Ainsi, de nombreuses
personnes interdites de manifester avaient simplement été présentes lors
de manifestations ayant donné lieu à des actes de violences par des
manifestants, mais rien ne permettait de leur reprocher la participation
aux dites violences.
639
mesures d’interdictions individuelles de manifester ont été prises
contre des personnes dont 21 dans le cadre des manifestations liées à la
COP21, et 574 dans le cadre des manifestations contre la loi travail
Des pratiques policières contestables
Nous
avons aussi pu constater un usage récurrent de certaines pratiques de
maintien de l’ordre contraires au droit international.
Par
exemple, la fouille systématique et la confiscation d’outils de
premiers secours, tels que les sérums physiologiques, les lunettes qui
ne peuvent pas être considérées comme des armes par destination,
empêchent les personnes de se soigner.
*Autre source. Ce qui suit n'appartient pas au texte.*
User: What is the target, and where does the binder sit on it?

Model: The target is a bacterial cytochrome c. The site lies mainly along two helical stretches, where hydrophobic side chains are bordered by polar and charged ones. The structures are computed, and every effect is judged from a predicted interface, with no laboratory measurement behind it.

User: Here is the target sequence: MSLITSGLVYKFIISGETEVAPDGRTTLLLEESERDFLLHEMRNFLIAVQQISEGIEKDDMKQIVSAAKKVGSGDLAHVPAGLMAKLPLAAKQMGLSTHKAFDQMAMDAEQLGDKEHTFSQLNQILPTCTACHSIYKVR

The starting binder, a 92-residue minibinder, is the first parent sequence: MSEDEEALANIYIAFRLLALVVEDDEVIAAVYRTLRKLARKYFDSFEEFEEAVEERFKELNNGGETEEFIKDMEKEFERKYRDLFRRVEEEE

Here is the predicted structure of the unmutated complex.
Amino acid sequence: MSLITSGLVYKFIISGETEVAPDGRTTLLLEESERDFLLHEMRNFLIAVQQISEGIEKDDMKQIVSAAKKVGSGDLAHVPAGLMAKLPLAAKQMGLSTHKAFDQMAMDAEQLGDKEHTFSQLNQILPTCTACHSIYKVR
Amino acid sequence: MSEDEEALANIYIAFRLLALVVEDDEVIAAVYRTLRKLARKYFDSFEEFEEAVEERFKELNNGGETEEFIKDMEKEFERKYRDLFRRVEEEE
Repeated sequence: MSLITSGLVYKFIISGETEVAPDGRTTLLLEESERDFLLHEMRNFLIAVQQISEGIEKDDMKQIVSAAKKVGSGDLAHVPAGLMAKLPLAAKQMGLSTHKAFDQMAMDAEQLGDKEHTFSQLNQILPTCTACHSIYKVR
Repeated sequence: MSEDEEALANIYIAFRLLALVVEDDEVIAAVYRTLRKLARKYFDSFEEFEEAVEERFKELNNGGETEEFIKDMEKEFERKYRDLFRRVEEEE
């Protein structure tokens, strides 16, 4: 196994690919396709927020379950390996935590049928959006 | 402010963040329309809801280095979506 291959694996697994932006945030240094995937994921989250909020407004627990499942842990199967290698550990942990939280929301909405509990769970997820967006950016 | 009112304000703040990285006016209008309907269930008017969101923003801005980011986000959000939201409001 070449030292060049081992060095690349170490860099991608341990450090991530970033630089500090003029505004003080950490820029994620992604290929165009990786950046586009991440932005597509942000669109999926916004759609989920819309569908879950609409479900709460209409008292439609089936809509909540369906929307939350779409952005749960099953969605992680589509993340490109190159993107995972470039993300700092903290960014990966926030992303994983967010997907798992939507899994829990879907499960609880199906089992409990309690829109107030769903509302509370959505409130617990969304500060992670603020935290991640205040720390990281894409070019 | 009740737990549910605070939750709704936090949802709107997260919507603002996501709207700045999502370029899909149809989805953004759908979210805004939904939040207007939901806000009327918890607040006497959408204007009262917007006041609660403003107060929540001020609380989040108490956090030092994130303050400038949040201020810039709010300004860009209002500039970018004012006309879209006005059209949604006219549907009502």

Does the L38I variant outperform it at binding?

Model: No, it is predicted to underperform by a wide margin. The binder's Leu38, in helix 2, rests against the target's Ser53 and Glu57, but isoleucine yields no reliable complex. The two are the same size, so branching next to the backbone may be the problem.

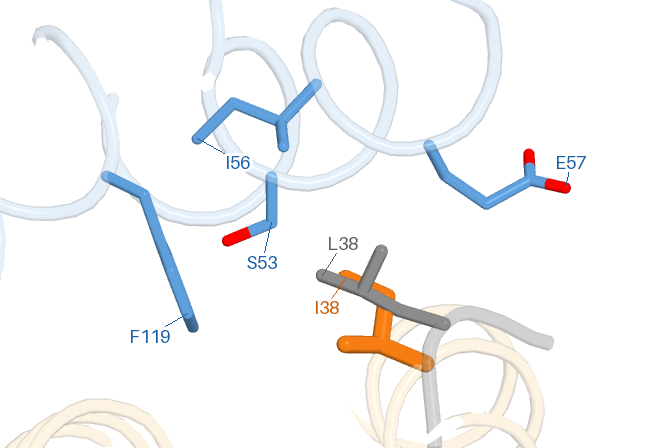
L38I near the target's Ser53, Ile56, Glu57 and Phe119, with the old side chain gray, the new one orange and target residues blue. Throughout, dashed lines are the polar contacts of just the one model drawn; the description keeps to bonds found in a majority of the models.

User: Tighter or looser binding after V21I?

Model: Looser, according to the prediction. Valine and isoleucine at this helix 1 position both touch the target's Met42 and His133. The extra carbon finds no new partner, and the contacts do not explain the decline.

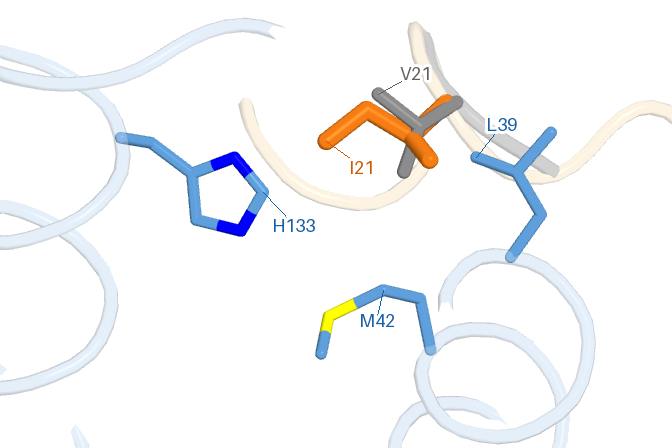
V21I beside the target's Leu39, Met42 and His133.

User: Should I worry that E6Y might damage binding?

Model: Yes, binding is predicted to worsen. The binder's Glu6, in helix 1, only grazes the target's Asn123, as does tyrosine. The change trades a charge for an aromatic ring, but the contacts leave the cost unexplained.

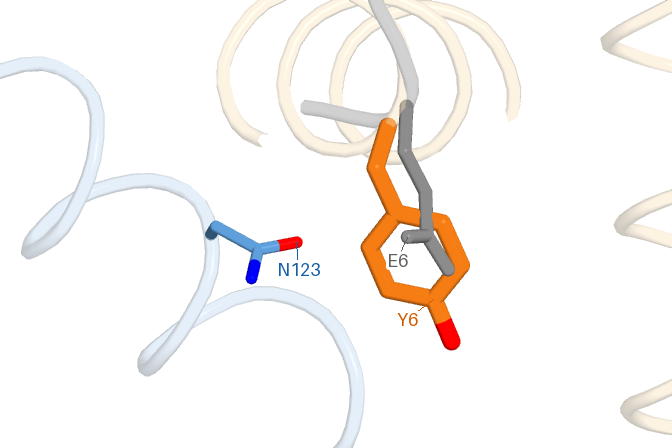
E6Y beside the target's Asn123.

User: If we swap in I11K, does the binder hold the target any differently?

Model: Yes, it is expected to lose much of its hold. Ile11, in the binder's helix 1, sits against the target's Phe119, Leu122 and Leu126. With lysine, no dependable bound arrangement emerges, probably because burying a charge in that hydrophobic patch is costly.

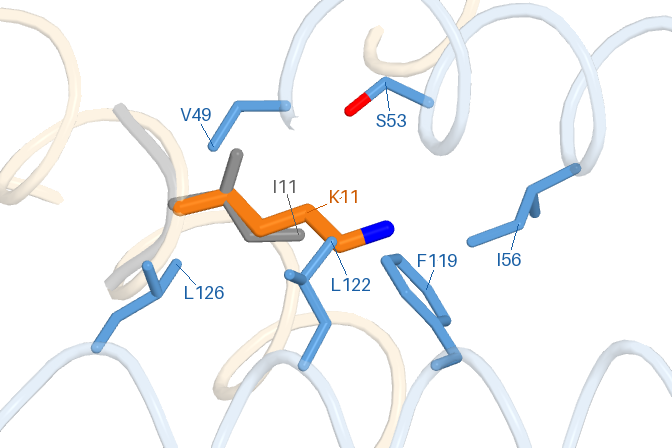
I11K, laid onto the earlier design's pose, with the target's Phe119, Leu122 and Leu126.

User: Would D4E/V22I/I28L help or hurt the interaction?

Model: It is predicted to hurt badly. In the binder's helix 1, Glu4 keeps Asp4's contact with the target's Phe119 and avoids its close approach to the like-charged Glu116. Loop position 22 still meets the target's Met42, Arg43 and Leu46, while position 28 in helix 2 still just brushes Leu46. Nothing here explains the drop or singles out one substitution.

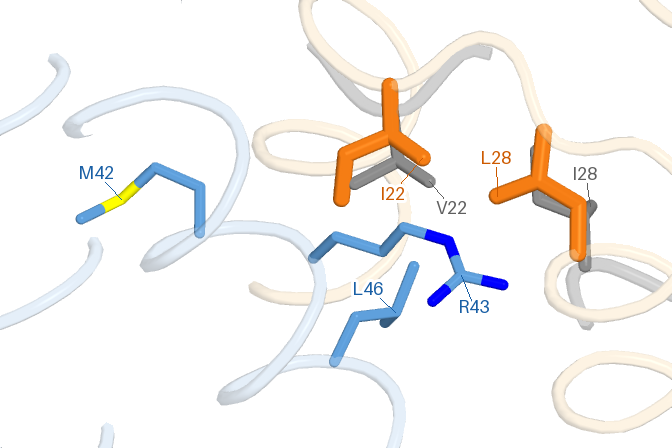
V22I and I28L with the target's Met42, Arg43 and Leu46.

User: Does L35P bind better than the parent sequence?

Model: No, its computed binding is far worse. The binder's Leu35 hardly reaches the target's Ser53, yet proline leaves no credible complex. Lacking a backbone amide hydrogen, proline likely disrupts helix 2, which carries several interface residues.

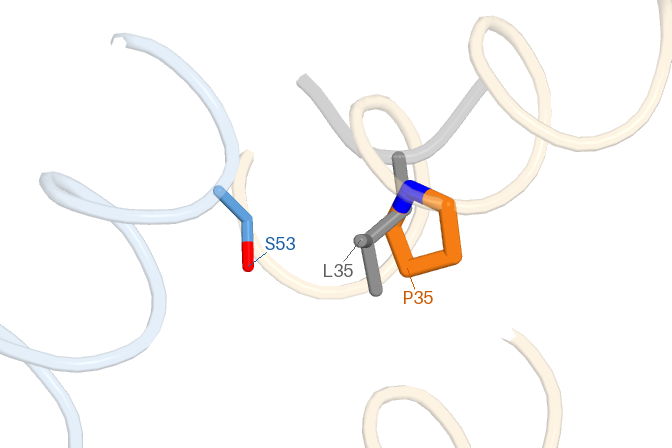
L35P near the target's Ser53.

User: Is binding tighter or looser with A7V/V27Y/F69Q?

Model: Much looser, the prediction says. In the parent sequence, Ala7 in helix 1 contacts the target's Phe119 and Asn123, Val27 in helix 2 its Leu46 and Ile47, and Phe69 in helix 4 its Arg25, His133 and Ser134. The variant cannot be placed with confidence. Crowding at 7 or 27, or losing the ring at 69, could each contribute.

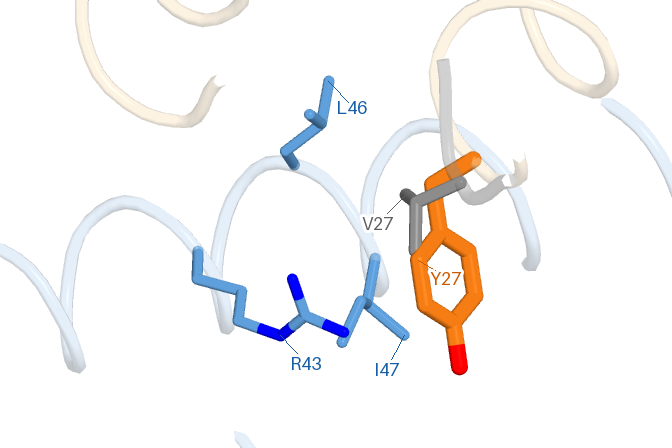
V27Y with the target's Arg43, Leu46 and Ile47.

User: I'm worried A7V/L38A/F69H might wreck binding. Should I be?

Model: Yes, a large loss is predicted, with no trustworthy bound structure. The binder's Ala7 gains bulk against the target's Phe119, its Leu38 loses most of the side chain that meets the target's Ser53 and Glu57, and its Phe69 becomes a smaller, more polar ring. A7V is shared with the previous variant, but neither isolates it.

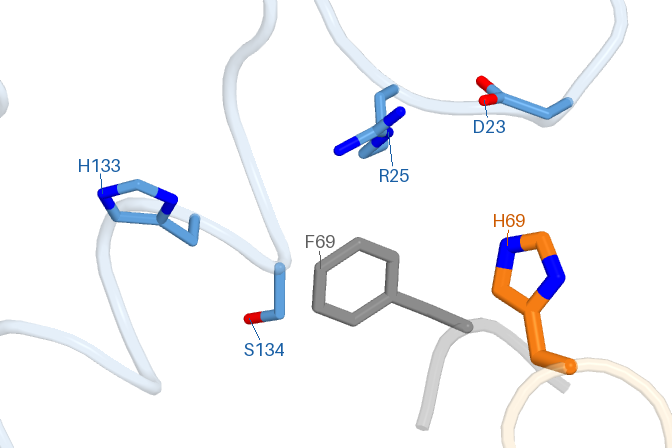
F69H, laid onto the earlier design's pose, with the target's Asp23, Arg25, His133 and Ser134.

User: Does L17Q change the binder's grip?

Le fait que du matériel de
premier secours ait été confisqué aux street medics est aussi choquant,
car ce matériel peut être indispensable pour prodiguer des soins de
première urgence. :
"À
chaque fois on leur expliquait qu’on avait besoin de ce matériel pour
prodiguer les premiers secours aux manifestants qui, par exemple, se
sentaient mal à cause des lacrymogènes. Ils nous répondaient qu’on ne
devait pas venir en manifestation si on avait peur que les lacrymogènes
puissent être utilisés".
Annaliese, une Street-Medic (secouriste) à Nantes
Des
stratégies de maintien de l’ordre peuvent aussi mener à une hausse des
tensions et limiter de manière disproportionnée le droit de manifester.
Par exemple, l’usage fréquent et prolongé des nasses, cette pratique qui
vise à confiner des manifestants pour les empêcher de manifester ou de
rejoindre une manifestation, est une atteinte disproportionnée au droit
de manifester, en particulier lorsque les personnes « nassées » sont des
manifestants pacifiques. Pourtant, il existe des stratégies de maintien
de l’ordre qui visent à diminuer les tensions plutôt qu’à les attiser.